• _Assignment_:
Transcribe, with complete accuracy, all of the entries below except for the pictures.

• _Material for this task_:
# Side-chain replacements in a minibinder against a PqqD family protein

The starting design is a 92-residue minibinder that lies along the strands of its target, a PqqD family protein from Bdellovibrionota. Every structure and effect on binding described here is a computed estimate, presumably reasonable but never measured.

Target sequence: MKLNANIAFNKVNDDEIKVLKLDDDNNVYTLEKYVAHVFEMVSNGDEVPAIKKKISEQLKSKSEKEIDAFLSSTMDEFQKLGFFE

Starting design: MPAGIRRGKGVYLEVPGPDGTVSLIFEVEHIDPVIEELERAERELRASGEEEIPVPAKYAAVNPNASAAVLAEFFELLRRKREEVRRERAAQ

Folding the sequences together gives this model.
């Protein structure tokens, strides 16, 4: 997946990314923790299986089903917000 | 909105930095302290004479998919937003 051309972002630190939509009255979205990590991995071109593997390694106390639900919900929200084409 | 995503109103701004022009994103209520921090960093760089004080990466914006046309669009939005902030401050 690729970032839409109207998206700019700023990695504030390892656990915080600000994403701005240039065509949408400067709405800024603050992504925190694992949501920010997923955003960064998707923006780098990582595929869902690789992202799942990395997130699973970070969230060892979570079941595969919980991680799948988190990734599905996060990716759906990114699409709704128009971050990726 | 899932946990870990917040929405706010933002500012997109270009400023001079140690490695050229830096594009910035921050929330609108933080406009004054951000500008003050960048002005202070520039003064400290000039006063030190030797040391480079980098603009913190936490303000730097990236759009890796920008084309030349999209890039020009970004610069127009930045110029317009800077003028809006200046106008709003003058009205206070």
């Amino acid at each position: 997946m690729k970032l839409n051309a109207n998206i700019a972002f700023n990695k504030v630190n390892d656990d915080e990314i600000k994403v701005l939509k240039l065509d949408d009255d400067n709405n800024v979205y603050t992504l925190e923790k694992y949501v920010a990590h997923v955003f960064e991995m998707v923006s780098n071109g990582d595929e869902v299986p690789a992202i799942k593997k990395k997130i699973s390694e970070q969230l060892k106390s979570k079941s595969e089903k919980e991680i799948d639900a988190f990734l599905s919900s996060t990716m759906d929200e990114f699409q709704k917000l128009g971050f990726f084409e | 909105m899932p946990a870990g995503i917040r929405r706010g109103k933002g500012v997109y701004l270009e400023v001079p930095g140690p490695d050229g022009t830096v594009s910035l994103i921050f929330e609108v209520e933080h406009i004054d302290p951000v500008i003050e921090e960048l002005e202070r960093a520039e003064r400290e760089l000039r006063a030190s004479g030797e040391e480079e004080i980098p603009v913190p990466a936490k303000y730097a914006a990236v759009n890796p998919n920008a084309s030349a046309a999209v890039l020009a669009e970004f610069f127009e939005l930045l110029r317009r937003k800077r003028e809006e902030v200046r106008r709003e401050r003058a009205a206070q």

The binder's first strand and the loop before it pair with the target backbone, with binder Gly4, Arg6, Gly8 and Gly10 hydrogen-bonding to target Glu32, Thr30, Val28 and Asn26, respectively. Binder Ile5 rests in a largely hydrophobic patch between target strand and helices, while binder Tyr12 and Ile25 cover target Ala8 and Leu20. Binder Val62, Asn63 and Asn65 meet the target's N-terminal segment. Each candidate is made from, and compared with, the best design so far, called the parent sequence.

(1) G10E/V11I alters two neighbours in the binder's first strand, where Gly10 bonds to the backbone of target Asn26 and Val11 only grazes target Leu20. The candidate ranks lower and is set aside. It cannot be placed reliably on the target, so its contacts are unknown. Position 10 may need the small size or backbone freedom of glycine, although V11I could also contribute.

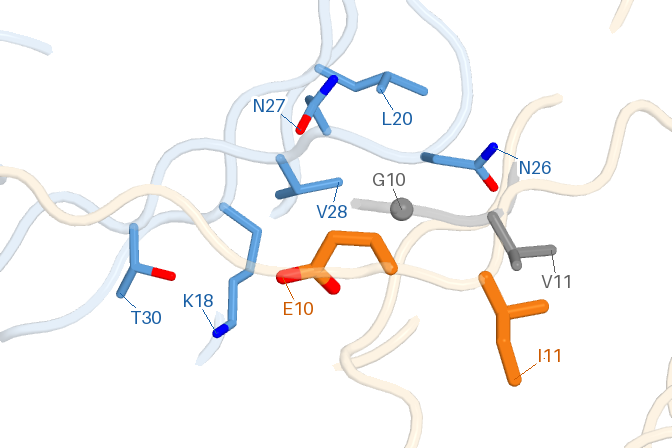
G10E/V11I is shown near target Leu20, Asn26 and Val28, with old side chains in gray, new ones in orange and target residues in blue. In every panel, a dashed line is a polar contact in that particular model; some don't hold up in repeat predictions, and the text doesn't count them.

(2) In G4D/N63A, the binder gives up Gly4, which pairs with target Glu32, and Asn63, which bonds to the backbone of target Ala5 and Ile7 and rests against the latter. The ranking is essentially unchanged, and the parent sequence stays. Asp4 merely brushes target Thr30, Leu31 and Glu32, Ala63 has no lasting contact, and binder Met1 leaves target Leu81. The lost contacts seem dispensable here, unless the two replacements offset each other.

• _Written response_:
# Side-chain replacements in a minibinder against a PqqD family protein

The starting design is a 92-residue minibinder that lies along the strands of its target, a PqqD family protein from Bdellovibrionota. Every structure and effect on binding described here is a computed estimate, presumably reasonable but never measured.

Target sequence: MKLNANIAFNKVNDDEIKVLKLDDDNNVYTLEKYVAHVFEMVSNGDEVPAIKKKISEQLKSKSEKEIDAFLSSTMDEFQKLGFFE

Starting design: MPAGIRRGKGVYLEVPGPDGTVSLIFEVEHIDPVIEELERAERELRASGEEEIPVPAKYAAVNPNASAAVLAEFFELLRRKREEVRRERAAQ

Folding the sequences together gives this model.
């Protein structure tokens, strides 16, 4: 997946990314923790299986089903917000 | 909105930095302290004479998919937003 051309972002630190939509009255979205990590991995071109593997390694106390639900919900929200084409 | 995503109103701004022009994103209520921090960093760089004080990466914006046309669009939005902030401050 690729970032839409109207998206700019700023990695504030390892656990915080600000994403701005240039065509949408400067709405800024603050992504925190694992949501920010997923955003960064998707923006780098990582595929869902690789992202799942990395997130699973970070969230060892979570079941595969919980991680799948988190990734599905996060990716759906990114699409709704128009971050990726 | 899932946990870990917040929405706010933002500012997109270009400023001079140690490695050229830096594009910035921050929330609108933080406009004054951000500008003050960048002005202070520039003064400290000039006063030190030797040391480079980098603009913190936490303000730097990236759009890796920008084309030349999209890039020009970004610069127009930045110029317009800077003028809006200046106008709003003058009205206070």
């Amino acid at each position: 997946m690729k970032l839409n051309a109207n998206i700019a972002f700023n990695k504030v630190n390892d656990d915080e990314i600000k994403v701005l939509k240039l065509d949408d009255d400067n709405n800024v979205y603050t992504l925190e923790k694992y949501v920010a990590h997923v955003f960064e991995m998707v923006s780098n071109g990582d595929e869902v299986p690789a992202i799942k593997k990395k997130i699973s390694e970070q969230l060892k106390s979570k079941s595969e089903k919980e991680i799948d639900a988190f990734l599905s919900s996060t990716m759906d929200e990114f699409q709704k917000l128009g971050f990726f084409e | 909105m899932p946990a870990g995503i917040r929405r706010g109103k933002g500012v997109y701004l270009e400023v001079p930095g140690p490695d050229g022009t830096v594009s910035l994103i921050f929330e609108v209520e933080h406009i004054d302290p951000v500008i003050e921090e960048l002005e202070r960093a520039e003064r400290e760089l000039r006063a030190s004479g030797e040391e480079e004080i980098p603009v913190p990466a936490k303000y730097a914006a990236v759009n890796p998919n920008a084309s030349a046309a999209v890039l020009a669009e970004f610069f127009e939005l930045l110029r317009r937003k800077r003028e809006e902030v200046r106008r709003e401050r003058a009205a206070q």

The binder's first strand and the loop before it pair with the target backbone, with binder Gly4, Arg6, Gly8 and Gly10 hydrogen-bonding to target Glu32, Thr30, Val28 and Asn26, respectively. Binder Ile5 rests in a largely hydrophobic patch between target strand and helices, while binder Tyr12 and Ile25 cover target Ala8 and Leu20. Binder Val62, Asn63 and Asn65 meet the target's N-terminal segment. Each candidate is made from, and compared with, the best design so far, called the parent sequence.

(1) G10E/V11I alters two neighbours in the binder's first strand, where Gly10 bonds to the backbone of target Asn26 and Val11 only grazes target Leu20. The candidate ranks lower and is set aside. It cannot be placed reliably on the target, so its contacts are unknown. Position 10 may need the small size or backbone freedom of glycine, although V11I could also contribute.

G10E/V11I is shown near target Leu20, Asn26 and Val28, with old side chains in gray, new ones in orange and target residues in blue. In every panel, a dashed line is a polar contact in that particular model; some don't hold up in repeat predictions, and the text doesn't count them.

(2) In G4D/N63A, the binder gives up Gly4, which pairs with target Glu32, and Asn63, which bonds to the backbone of target Ala5 and Ile7 and rests against the latter. The ranking is essentially unchanged, and the parent sequence stays. Asp4 merely brushes target Thr30, Leu31 and Glu32, Ala63 has no lasting contact, and binder Met1 leaves target Leu81. The lost contacts seem dispensable here, unless the two replacements offset each other.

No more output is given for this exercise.